■ **Exercise description**: Copy word for word the lines of the records below, beginning at the one with "All structures and effects" and finishing at the one with "With R to L", ends included, but none of the pictures.

■ **Records to process**:
-----
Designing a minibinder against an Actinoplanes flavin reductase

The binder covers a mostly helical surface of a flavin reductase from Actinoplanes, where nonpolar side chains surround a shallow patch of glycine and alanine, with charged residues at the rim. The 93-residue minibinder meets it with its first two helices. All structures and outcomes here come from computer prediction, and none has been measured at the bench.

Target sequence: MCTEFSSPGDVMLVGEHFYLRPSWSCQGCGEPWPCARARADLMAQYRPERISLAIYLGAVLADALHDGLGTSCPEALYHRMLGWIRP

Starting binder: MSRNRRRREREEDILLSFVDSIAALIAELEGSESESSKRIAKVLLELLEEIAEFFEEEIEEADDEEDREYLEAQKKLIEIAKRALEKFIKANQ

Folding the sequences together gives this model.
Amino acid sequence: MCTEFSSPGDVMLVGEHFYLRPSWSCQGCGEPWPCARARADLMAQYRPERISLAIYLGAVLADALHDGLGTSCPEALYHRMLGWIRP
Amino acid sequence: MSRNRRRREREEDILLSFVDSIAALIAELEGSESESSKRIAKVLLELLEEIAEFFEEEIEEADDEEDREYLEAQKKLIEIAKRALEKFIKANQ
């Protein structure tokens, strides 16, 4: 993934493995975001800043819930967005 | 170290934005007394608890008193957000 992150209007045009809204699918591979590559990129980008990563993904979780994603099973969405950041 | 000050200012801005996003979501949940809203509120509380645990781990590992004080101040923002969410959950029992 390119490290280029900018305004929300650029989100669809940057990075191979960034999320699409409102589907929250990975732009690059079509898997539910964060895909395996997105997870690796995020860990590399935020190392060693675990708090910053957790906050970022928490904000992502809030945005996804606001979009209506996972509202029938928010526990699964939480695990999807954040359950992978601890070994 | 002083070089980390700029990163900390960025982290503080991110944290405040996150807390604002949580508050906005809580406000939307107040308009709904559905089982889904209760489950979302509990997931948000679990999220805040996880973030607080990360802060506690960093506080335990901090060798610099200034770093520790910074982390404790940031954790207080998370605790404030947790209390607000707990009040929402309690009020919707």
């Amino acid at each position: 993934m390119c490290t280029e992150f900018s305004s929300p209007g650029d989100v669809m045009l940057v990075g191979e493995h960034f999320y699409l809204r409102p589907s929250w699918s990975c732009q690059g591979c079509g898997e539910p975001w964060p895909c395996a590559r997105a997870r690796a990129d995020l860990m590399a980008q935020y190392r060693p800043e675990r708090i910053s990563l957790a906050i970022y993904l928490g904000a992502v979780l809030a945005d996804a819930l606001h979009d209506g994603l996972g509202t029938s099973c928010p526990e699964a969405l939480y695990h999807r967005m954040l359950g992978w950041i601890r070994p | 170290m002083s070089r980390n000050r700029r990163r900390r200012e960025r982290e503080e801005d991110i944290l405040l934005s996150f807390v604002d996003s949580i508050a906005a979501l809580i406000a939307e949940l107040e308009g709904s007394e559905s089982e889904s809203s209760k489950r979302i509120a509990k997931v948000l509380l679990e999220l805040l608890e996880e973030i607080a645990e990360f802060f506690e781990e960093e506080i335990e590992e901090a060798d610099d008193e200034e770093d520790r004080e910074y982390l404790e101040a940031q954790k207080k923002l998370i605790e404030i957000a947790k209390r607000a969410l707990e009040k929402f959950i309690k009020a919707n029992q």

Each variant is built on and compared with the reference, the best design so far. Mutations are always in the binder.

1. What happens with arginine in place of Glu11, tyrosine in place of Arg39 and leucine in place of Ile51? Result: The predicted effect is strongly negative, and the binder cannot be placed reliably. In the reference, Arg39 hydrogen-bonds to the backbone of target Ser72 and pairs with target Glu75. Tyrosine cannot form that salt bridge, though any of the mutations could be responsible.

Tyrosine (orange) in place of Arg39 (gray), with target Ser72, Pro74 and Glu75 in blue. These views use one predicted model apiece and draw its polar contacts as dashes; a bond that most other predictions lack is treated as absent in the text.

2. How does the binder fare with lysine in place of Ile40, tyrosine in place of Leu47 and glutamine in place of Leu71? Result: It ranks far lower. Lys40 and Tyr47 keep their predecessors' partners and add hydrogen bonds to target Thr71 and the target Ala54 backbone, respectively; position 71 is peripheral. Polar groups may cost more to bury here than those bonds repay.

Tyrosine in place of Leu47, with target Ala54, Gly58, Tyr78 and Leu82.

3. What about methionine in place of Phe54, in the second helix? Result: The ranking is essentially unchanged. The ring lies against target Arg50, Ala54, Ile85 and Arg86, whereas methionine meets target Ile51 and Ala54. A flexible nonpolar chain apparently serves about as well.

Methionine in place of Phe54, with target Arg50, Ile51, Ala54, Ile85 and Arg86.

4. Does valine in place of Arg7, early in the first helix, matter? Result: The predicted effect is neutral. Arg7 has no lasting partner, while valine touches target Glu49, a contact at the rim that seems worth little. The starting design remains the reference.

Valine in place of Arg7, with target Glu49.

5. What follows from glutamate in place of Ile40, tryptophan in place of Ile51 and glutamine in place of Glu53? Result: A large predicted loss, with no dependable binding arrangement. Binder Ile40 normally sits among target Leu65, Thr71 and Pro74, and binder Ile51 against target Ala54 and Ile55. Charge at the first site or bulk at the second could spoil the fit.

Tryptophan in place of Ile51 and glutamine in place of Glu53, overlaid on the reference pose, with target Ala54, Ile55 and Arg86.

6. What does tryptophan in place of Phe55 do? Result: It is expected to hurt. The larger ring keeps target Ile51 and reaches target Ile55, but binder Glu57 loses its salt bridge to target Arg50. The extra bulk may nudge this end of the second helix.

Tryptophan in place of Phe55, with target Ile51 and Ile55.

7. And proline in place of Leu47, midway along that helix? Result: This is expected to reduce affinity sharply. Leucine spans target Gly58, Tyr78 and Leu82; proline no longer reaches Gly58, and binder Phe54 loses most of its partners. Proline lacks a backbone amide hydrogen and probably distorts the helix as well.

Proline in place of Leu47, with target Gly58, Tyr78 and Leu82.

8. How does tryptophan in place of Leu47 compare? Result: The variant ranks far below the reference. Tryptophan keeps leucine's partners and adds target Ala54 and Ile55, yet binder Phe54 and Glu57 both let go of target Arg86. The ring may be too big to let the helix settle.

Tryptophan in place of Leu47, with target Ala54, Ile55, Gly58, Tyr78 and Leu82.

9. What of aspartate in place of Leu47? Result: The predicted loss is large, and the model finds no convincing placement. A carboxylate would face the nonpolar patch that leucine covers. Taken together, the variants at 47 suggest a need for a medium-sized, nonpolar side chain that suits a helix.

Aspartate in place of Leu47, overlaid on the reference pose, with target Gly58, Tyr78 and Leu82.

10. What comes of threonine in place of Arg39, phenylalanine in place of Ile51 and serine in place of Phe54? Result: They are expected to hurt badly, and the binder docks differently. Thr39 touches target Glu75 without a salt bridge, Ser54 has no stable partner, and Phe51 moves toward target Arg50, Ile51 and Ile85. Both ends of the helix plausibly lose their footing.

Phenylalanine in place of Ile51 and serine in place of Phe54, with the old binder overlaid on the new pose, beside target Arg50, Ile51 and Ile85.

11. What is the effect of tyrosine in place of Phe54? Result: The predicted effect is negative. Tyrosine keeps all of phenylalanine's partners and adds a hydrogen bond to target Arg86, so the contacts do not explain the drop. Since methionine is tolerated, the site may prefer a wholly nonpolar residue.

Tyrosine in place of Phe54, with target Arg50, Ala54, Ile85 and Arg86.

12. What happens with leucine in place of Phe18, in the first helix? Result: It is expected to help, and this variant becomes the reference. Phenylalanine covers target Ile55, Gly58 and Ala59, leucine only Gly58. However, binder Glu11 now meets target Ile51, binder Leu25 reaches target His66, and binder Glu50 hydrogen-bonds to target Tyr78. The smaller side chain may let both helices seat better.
-----
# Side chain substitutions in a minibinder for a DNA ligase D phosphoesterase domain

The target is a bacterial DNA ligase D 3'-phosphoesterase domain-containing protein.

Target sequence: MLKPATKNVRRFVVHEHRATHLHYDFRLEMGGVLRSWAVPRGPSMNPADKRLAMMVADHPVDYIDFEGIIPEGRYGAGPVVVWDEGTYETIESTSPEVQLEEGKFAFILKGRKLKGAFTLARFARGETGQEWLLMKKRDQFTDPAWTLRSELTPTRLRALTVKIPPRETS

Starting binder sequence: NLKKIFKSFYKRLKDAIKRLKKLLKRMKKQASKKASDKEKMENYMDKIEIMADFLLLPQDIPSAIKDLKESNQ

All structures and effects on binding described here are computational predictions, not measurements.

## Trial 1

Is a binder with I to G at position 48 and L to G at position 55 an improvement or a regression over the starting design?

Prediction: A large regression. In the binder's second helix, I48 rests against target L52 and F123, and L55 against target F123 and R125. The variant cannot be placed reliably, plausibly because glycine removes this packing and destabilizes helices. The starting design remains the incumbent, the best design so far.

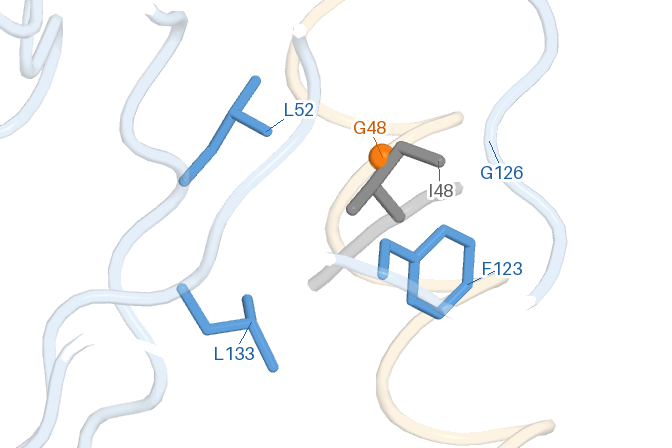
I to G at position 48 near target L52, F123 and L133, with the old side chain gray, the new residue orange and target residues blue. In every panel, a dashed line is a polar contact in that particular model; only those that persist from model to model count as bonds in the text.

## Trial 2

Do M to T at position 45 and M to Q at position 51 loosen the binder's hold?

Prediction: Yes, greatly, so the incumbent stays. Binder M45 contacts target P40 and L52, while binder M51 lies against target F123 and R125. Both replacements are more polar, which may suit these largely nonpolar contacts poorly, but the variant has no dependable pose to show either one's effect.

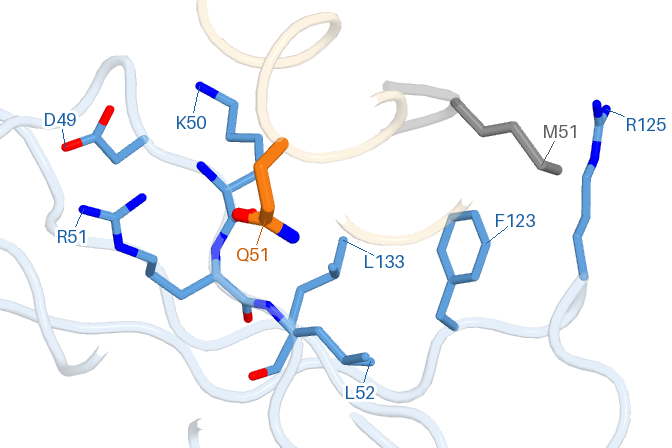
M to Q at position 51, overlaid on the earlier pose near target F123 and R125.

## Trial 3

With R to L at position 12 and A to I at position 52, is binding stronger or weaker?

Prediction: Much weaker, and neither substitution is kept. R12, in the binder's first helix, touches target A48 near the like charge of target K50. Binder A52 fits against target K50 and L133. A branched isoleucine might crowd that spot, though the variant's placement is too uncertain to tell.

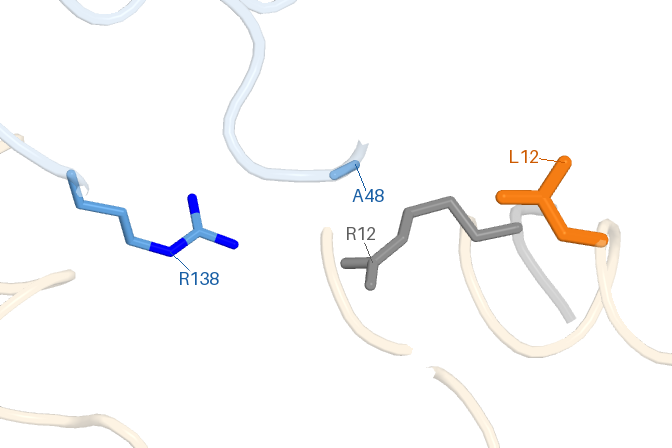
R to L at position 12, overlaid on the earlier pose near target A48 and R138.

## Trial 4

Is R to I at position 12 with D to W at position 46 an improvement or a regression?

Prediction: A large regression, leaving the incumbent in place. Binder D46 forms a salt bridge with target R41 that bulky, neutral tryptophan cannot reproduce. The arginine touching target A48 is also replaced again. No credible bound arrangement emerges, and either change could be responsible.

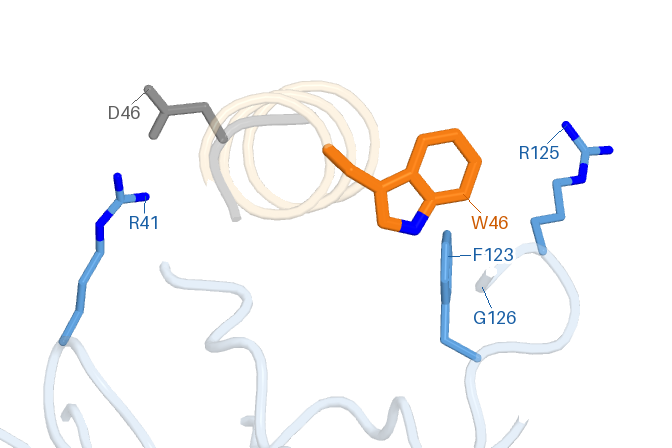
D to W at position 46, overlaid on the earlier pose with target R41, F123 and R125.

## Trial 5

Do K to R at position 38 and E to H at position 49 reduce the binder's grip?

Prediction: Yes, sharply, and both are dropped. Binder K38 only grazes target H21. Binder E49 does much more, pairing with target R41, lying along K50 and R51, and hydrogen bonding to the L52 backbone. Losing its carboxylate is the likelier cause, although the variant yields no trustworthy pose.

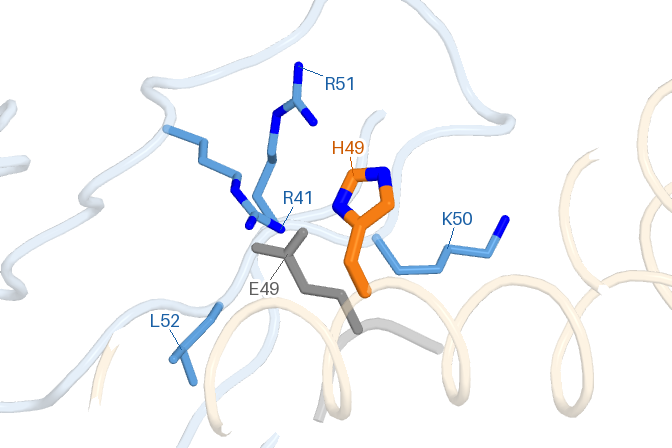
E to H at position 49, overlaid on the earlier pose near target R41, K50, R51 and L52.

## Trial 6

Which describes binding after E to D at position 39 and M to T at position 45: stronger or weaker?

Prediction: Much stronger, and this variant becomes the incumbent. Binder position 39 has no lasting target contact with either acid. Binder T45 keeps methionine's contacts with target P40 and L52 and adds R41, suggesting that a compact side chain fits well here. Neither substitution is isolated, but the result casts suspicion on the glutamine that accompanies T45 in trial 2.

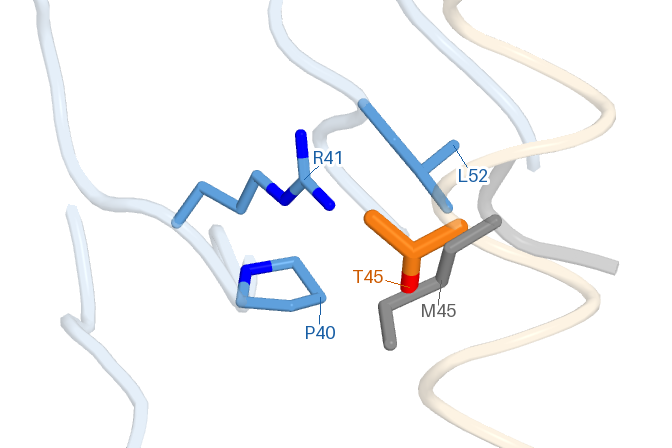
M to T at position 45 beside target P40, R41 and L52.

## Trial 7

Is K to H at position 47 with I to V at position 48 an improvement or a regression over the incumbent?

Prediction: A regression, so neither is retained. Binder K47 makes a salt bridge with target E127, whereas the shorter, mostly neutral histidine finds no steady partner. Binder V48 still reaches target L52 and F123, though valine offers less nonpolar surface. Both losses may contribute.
-----
■ **Response**:
All structures and effects on binding described here are computational predictions, not measurements.

## Trial 1

Is a binder with I to G at position 48 and L to G at position 55 an improvement or a regression over the starting design?

Prediction: A large regression. In the binder's second helix, I48 rests against target L52 and F123, and L55 against target F123 and R125. The variant cannot be placed reliably, plausibly because glycine removes this packing and destabilizes helices. The starting design remains the incumbent, the best design so far.

I to G at position 48 near target L52, F123 and L133, with the old side chain gray, the new residue orange and target residues blue. In every panel, a dashed line is a polar contact in that particular model; only those that persist from model to model count as bonds in the text.

## Trial 2

Do M to T at position 45 and M to Q at position 51 loosen the binder's hold?

Prediction: Yes, greatly, so the incumbent stays. Binder M45 contacts target P40 and L52, while binder M51 lies against target F123 and R125. Both replacements are more polar, which may suit these largely nonpolar contacts poorly, but the variant has no dependable pose to show either one's effect.

M to Q at position 51, overlaid on the earlier pose near target F123 and R125.

## Trial 3

With R to L at position 12 and A to I at position 52, is binding stronger or weaker?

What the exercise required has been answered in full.